- Weekly update
- 2 minute read
- Global equity market performance was positive across the board in GBP terms. The UK rose the most, up +2.80% followed by Emerging markets (+2.35%), then the US (+2.18%), Europe (+1.35%) and Japan (+0.86%).
- Bonds were mixed over the week. UK Gilts were up +0.57%, whilst UK Corporates were up +0.94%. European bonds were the laggard falling -0.03%, whilst US government bonds gained +0.34%.
- A poor week for Sterling, as GBP depreciated vs USD, JPY and EUR by -0.89%, -0.94% and -1.32% respectively.
- In USD terms, the oil price rose +2.92% and gold rose by +1.92%.
- The US labour market strengthened as non-farm payrolls beat expectations to increase by 304,000 in January. Unemployment did however rise 0.1% to 4%, partly due to the government shutdown. Despite an evident improvement in the domestic economy, the Fed chairman took a rate rise off the table due to increasing risks to global economic growth. This change was in stark contrast to the central bank’s outlook just six weeks ago, and should be supportive of risk assets.
- The UK parliament narrowly voted down the amendment to May’s deal tabled by Yvette Cooper and Nick Boles, which would have forced Mrs May to ask the EU for an extension to Article 50. Instead, the Commons passed an amendment to accept May’s withdrawal deal, provided the backstop clause is changed. With the EU already ruling out any renegotiations, Mrs May will need to appeal to the Labour party in order to pass her deal at the next vote on the 13th February. Sterling fell as a result of the persistent uncertainty as to how the UK will leave the EU, with a “no deal” exit still very much an option.

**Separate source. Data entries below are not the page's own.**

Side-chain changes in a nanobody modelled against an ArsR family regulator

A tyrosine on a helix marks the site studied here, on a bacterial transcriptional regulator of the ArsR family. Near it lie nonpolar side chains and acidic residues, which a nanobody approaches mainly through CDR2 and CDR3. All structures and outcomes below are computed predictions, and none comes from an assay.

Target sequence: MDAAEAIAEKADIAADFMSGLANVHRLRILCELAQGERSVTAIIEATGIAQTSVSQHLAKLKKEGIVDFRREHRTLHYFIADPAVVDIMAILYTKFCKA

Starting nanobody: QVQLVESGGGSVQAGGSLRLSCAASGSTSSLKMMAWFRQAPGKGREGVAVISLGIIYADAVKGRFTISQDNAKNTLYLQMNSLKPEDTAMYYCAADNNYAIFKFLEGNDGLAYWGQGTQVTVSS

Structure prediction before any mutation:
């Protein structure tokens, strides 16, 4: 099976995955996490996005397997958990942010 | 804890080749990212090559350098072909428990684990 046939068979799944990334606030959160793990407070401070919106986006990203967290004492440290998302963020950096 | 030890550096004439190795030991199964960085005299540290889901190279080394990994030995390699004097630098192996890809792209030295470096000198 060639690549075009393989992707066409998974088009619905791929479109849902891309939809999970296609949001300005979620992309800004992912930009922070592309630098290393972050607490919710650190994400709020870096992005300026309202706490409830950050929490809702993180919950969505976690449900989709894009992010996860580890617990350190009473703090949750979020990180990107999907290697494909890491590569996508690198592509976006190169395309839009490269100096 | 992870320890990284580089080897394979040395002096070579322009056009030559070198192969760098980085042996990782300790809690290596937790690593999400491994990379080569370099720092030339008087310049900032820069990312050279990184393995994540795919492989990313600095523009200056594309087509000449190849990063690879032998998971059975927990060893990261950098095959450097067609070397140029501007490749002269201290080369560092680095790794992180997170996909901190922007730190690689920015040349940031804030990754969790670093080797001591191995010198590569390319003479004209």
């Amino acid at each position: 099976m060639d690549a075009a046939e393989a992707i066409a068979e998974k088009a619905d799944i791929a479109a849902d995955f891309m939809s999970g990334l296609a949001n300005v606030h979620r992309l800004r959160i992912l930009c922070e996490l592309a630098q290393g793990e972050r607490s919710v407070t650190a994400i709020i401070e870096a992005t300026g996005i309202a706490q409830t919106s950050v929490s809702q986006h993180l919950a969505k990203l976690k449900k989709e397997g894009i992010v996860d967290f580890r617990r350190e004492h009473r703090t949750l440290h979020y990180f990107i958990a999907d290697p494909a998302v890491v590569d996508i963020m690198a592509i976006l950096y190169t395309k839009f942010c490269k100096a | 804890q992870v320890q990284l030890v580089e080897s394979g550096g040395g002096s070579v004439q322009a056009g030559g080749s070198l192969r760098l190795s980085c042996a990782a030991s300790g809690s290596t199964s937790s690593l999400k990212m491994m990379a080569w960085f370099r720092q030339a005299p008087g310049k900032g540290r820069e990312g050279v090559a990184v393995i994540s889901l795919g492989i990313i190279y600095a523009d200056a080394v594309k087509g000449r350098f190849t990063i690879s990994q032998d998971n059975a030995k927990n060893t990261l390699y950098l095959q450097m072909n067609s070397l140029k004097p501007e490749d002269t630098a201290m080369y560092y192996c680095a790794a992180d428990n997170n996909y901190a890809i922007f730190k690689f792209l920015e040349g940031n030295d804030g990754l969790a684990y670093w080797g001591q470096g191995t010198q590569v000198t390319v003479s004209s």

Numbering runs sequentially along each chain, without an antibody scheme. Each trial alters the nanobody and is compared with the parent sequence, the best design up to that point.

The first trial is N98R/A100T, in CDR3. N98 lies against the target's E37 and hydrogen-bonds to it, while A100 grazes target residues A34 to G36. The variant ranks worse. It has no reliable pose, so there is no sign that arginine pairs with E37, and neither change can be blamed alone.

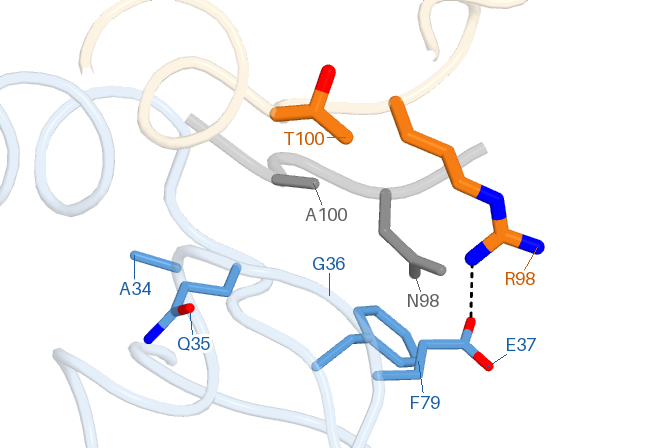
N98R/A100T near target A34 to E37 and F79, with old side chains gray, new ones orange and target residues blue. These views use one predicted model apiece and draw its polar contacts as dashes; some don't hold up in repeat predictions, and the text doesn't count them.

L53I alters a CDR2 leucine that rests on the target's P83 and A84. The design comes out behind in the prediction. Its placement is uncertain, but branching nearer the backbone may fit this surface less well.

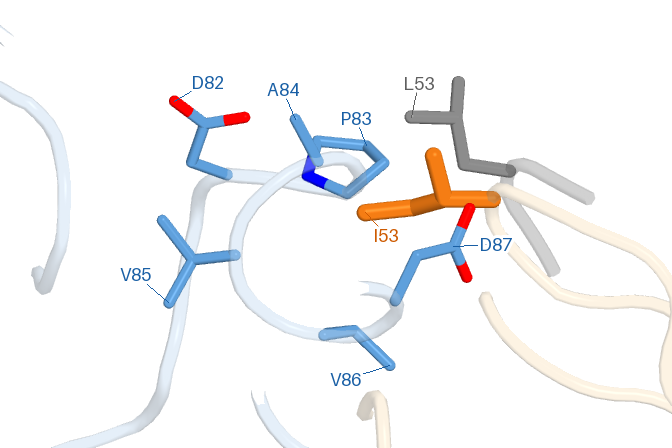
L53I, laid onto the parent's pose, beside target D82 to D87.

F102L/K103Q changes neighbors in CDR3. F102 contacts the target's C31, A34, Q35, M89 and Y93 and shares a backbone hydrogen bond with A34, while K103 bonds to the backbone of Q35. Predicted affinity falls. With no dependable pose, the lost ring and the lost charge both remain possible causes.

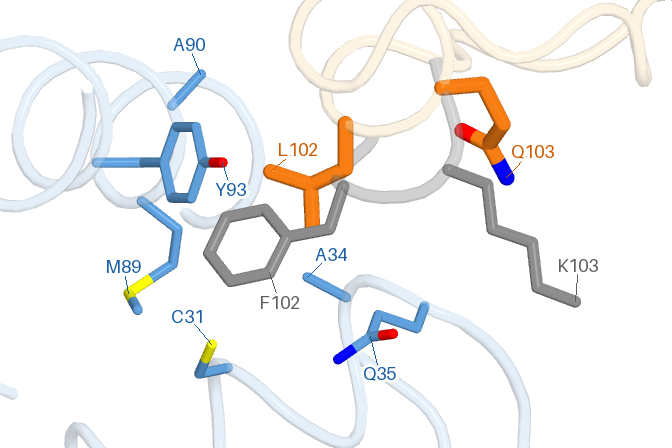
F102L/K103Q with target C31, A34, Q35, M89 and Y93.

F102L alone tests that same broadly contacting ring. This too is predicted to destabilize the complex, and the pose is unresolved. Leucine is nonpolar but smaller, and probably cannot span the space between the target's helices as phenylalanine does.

- China’s manufacturing PMI in January came in at 49.5 marginally up from December’s 49.4. New orders, an indicator of future activity, fell, with companies reporting subdued demand. The data showed it was the smaller manufacturers who were in the contractionary range, with larger manufacturers above the 50 level that indicates stability. Strengthening activity in markets such as Vietnam indicates that trade concern has already caused some manufactures to shift activity outside of China.
- Global growth has weakened somewhat from elevated levels. We expect earnings growth to remain positive but weaker inflationary pressure should cause more gradual interest rate rises.
- Despite elevated geopolitical risk, we believe this is an environment favouring equities over bonds.
- Within our regional equity allocation, we are cautious on UK equities and favour those regions most attractively positioned to benefit from the improvement in the global growth dynamic.
The information contained in this document is believed to be correct but cannot be guaranteed. Past performance is not a reliable indicator of future results. The value of investments and the income from them may fall as well as rise and is not guaranteed. An investor may not get back the original amount invested. Opinions constitute our judgment as at the date shown and are subject to change without notice. This document is not intended as an offer or solicitation to buy or sell securities, nor does it constitute a personal recommendation. Where links to third party websites are provided, Close Brothers Asset Management accepts no responsibility for the content of such websites nor the services, products or items offered through such websites.